A recent report in the San Jose Mercury News details a lawsuit filed in Alameda County, CA, against the Miami-based VITAS Healthcare Corporation national hospice chain by family members of a hospice patient served by VITAS. They allege that she endured a painful death because the hospice failed to inform her that she could receive "palliative sedation."
I have not spoken about this case with the company or with the family of Michelle Hargett Beebee, mother of three in Los Gatos, CA, who was 43 when she died of pancreatic cancer last December. The website of Compassion & Choices, whose director of legal affairs, Kathryn Tucker, filed the suit on the family's behalf, has more details. VITAS, based in Miami, FL, is the largest or one of the largest providers of hospice care in the United States.
I know that VITAS is a for-profit enterprise, part of the same company, Chemed, that owns Roto-Rooter, but also that the company has developed innovative services aimed at improving quality of care in such areas as ethics, chaplain training and physician education. I have done work for VITAS as a contract writer, but not in the past year.
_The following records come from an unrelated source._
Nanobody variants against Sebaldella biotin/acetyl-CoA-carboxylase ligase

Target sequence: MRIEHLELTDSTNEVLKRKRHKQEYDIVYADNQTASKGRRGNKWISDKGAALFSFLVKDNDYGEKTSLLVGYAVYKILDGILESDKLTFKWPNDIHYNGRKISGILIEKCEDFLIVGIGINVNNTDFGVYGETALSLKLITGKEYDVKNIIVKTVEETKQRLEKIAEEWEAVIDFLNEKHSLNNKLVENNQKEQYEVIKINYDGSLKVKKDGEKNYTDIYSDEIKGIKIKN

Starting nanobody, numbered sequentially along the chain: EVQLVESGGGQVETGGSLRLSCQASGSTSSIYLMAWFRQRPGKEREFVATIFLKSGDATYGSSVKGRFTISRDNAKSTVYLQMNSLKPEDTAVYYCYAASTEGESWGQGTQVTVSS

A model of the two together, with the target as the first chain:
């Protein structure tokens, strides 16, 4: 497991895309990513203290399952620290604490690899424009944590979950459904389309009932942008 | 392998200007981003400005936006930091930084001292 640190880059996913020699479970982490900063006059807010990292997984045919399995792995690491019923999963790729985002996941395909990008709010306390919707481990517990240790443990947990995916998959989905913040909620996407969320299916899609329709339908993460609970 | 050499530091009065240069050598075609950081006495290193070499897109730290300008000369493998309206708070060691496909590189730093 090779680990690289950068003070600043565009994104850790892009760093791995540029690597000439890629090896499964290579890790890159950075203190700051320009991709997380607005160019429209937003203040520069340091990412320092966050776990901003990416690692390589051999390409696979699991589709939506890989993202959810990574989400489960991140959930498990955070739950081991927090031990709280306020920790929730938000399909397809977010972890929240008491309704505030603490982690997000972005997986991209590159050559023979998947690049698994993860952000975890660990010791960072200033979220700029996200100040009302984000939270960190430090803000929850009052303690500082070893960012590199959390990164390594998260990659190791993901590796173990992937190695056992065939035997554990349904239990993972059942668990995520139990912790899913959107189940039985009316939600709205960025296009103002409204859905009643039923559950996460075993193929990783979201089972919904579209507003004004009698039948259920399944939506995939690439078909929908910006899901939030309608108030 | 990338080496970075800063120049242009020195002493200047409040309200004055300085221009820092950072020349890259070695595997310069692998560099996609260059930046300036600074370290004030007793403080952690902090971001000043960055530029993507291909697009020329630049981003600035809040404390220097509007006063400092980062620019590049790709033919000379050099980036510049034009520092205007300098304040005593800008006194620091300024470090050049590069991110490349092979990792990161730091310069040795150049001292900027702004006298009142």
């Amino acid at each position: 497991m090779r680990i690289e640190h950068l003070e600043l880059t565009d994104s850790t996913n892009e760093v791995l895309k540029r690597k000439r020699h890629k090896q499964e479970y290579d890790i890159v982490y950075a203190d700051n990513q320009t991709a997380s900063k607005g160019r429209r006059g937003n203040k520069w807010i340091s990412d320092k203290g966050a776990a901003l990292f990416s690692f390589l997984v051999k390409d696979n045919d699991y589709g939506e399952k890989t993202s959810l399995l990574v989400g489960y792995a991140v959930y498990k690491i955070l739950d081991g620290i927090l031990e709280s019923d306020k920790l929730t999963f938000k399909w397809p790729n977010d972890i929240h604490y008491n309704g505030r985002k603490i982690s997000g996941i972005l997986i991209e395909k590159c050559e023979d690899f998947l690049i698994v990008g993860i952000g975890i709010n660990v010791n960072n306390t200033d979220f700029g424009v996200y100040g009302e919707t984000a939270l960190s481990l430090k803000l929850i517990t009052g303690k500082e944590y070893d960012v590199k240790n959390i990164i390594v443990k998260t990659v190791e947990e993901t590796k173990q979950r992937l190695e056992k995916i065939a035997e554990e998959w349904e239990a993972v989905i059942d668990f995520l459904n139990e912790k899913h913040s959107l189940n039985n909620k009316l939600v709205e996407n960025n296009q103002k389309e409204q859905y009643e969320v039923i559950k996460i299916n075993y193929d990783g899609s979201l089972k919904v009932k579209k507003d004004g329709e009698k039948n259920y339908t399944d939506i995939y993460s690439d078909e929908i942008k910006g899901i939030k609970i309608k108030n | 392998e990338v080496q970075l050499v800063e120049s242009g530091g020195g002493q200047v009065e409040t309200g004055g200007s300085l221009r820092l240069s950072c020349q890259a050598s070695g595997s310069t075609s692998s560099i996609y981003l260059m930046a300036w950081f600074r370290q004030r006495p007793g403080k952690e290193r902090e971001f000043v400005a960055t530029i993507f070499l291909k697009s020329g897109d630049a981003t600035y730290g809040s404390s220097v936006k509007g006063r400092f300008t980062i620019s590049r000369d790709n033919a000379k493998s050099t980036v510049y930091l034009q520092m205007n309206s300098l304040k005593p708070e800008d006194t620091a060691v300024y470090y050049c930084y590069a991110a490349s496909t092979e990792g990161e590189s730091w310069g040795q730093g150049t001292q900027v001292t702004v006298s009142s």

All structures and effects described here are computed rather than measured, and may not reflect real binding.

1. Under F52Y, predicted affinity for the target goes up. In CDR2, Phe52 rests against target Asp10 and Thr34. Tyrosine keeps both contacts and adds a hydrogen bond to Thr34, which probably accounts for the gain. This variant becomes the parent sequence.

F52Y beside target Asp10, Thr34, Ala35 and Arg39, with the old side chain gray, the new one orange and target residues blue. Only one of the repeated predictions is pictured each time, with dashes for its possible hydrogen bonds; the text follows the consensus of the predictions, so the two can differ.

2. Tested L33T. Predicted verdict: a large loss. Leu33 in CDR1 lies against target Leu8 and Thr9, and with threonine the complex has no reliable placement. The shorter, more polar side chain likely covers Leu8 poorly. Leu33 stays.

There are several factors that make this case important to end-of-life care providers. First of all, the allegations involve the clinical care provided by the hospice and whether it was able to deliver a comfortable, pain-free dying experience for its enrolled patient. In a country where "death panels" are a more typical illustration of the caliber of public discourse around care at the end of life, to actually engage with issues related to the clinical quality of death provided by the hospice surely represents some kind of milestone. Hospice's whole reason for being is to relieve dying patients' pain and suffering and provide them with an opportunty to achieve some degree of comfort and peace at the end of their lives. Countless studies have documented the larger system's failure to relieve pain and suffering at the end of life, and hospice is proposed as the remedy.
But the allegation in the California lawsuit, that the hospice failed to inform the patient that she could receive palliative sedation, touches on a complex, not-well-understood and ethically fraught treatment that is still subject to debate among medical ethicists. Palliative sedation is the use of sedative medications to relieve extreme suffering by making the patient unconscious while the disease continues its relentless march toward death. In other words, in rare cases where the patient's pain is absolutely intractable and unbearable, the palliative sedation option involves knocking the patient out, often until death, ending the experience of suffering in this way. Given the ongoing ethical debate over palliative sedation, is it reasonable to expect this procedure to be standard practice in hospice care?
Compassion and Choices grew out of the Hemlock Society, a euthanasia advocacy organization founded in 1980. It has been a major advocate for physician-assisted suicide initiatives such as those enacted in Oregon and Washington state. Hospice leaders, by and large, have historically opposed legalization of euthanasia or PAS. In Oregon, the first state to implement PAS, hospices have learned to co-exist with it, although they don't participate in administering lethal medications to end their patients' lives. Despite the controversy leading up to its implementation, it has been rarely utilized by patients, only dozens per year in Oregon, although a significant proportion of those few were receiving the care of hospice.
If lawsuits are war by other means, the case from California may signal a new front in the euthanasia/PAS debate at a time when the Scottish Parliament has just overwhelmingly rejected a bill proposing to allow terminally ill patients to "legally access assistance" to end their lives. But once again, hospice, which is dedicated to the thankless work of bringing comfort to patients at the most difficult time of their lives, may be caught in the middle.